The struggle to restructure centre-state relations for an equitable distribution of the resources has to be  continued.  This is part of the struggle against the imposition of neo-liberal policies.




Taking stock of the situation today, we have to seek the way forward.  It is necessary to build on the strengths of the land, resources  and the people of the state.


Firstly, Kerala has to devise strategies to enhance value addition in agriculture.  The immense opportunities for agro and food processing industries should be utilised; there can be production activities based on rubber, wood, bamboo, hard fibres like coir and production of herbal and medicinal products.


Secondly, there should be effective use of bio-technology. Kerala has the great potential to emerge as the leading centre in health care, bio-technology and bio-medical sciences.  Kerala has the biggest advantage in health care and bio-medical sciences in the large number of health professionals in the state.  The government has to build on this advantage by setting up new educational and research institutions and by encouraging investments by the public and private sectors in bio-technology and bio-medicine. 

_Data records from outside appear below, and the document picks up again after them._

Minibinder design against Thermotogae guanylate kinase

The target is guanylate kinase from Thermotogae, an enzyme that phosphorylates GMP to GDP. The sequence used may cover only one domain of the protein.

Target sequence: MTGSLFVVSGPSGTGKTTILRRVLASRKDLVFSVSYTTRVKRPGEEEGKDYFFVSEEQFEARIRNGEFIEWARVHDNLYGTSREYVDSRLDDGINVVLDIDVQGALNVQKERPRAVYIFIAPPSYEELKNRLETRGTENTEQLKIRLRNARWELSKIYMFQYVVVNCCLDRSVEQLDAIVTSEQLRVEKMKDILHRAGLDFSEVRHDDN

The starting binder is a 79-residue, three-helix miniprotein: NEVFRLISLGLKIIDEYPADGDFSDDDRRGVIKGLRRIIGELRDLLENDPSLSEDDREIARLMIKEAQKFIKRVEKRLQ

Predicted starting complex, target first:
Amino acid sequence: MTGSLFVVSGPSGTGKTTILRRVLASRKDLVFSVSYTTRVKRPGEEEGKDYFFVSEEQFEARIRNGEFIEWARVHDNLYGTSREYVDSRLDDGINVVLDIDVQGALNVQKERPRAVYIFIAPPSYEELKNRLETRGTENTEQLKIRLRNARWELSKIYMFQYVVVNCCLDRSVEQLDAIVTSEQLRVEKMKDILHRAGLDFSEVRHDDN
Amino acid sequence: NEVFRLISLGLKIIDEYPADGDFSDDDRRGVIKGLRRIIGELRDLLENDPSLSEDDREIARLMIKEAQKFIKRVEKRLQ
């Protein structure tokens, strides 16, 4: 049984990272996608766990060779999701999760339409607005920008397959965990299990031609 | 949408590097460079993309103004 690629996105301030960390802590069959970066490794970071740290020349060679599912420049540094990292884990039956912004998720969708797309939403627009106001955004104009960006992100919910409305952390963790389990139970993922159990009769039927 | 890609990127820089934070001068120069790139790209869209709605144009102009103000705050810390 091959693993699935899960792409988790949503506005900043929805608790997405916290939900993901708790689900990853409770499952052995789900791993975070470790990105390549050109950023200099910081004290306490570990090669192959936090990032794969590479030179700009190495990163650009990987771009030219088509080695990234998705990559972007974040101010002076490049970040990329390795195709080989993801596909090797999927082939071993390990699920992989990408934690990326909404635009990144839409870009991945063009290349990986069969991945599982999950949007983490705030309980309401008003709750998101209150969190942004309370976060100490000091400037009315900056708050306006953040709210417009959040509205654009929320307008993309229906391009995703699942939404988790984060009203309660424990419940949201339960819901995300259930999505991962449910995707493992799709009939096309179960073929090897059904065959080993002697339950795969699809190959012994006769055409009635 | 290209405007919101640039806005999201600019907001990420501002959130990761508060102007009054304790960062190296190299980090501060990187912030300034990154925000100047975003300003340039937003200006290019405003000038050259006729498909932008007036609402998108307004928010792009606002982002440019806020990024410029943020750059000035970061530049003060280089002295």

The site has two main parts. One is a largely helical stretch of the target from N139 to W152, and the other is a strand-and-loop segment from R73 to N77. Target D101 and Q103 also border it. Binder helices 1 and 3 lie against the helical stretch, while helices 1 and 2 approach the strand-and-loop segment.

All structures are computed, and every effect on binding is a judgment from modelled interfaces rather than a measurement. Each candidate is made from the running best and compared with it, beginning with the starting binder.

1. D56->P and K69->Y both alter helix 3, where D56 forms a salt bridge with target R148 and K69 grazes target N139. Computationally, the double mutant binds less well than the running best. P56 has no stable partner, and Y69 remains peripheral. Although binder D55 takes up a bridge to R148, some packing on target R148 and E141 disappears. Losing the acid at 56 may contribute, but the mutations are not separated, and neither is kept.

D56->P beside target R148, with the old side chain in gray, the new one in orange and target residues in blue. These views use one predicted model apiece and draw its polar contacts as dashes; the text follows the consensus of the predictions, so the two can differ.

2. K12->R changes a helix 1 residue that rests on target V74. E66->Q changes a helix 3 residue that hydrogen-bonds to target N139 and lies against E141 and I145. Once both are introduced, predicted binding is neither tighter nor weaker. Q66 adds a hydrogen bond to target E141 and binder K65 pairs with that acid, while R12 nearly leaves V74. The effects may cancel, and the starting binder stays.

Thirdly,  there has to be a growth strategy which focuses on economic activities that intensively uses skilled labour. This requires  large public investments, especially in higher education and research.  The momentum built up in consolidating and expanding public sector enterprises should be maintained. Private investment should be solicited for labour intensive medium and small industries. 

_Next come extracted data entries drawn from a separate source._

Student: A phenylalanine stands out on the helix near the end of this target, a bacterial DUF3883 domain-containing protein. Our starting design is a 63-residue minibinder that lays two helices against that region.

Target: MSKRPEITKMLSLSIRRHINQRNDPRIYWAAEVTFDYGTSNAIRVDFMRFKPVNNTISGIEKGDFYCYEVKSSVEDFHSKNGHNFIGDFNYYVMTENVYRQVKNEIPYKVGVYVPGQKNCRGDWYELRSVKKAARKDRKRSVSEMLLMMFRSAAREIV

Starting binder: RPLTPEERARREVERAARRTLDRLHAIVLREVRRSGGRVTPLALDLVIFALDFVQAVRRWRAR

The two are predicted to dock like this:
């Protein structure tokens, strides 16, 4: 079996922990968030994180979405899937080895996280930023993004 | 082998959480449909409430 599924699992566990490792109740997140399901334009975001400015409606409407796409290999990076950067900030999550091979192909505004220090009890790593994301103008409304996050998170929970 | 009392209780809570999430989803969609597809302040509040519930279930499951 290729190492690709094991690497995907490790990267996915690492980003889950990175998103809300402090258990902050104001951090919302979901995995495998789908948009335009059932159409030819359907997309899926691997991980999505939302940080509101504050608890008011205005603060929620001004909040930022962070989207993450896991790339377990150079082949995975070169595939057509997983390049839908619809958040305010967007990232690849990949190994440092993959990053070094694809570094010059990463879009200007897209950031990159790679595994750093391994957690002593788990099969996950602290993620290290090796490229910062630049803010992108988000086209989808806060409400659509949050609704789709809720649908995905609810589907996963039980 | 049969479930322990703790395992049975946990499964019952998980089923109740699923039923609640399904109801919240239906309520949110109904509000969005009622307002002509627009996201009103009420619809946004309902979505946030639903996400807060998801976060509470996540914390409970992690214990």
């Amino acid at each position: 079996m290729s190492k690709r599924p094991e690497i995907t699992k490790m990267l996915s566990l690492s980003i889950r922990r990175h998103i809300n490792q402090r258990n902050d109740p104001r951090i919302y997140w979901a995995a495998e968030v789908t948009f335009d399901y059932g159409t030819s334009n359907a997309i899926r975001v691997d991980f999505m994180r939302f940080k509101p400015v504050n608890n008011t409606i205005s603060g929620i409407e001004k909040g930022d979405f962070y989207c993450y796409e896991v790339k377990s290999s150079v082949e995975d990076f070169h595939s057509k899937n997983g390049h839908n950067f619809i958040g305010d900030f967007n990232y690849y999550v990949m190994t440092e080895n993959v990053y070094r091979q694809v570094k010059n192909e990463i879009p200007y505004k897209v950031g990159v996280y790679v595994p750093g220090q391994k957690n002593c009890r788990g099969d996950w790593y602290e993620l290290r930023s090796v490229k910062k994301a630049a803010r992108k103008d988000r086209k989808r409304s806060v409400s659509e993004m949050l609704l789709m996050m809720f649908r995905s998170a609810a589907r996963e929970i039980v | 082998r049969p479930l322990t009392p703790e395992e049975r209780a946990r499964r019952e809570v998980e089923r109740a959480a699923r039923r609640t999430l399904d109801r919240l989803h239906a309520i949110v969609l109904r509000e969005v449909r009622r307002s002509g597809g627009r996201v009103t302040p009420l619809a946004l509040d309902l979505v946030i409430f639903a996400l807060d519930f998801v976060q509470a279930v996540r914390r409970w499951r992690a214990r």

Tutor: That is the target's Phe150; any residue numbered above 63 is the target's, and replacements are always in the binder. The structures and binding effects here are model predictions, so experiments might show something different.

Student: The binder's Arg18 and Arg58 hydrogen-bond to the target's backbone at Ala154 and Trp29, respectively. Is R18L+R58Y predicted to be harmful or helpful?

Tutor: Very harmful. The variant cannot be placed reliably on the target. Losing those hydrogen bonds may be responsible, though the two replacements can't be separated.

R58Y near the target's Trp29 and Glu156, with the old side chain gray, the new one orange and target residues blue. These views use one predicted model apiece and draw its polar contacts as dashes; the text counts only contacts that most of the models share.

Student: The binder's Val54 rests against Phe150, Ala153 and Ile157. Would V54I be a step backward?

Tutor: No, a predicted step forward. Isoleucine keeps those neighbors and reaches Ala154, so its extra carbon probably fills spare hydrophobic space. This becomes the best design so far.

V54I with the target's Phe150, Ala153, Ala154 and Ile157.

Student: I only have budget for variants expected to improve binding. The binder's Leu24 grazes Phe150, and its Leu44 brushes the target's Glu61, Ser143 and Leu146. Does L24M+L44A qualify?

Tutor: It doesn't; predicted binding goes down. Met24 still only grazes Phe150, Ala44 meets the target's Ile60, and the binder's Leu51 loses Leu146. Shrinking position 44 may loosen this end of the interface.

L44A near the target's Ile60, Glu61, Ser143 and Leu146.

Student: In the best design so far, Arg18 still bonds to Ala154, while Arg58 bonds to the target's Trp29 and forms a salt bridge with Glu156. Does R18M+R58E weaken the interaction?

Fourthly, expansion of employment opportunities for the millions of educated women of the state should be a priority for any future economic agenda.  The low level of female labour participation is an obstacle in consolidating Kerala’s gains in the sphere of gender equality. 


Fifthly, there should be a review of how decentralisation of powers and resources to panchayats and local bodies have worked.  Involvement of the panchayats in rural industrialisation such as agro-processing and use of new technologies like IT should be worked out.


Finally, it needs emphasising that the path of economic growth should be environmentally sustainable.


I hope that the discussions at the International Congress on Kerala Studies will help us build on the historical strengths, consolidate recent gains, identify the main obstacles to development and build a better future for the people of Kerala.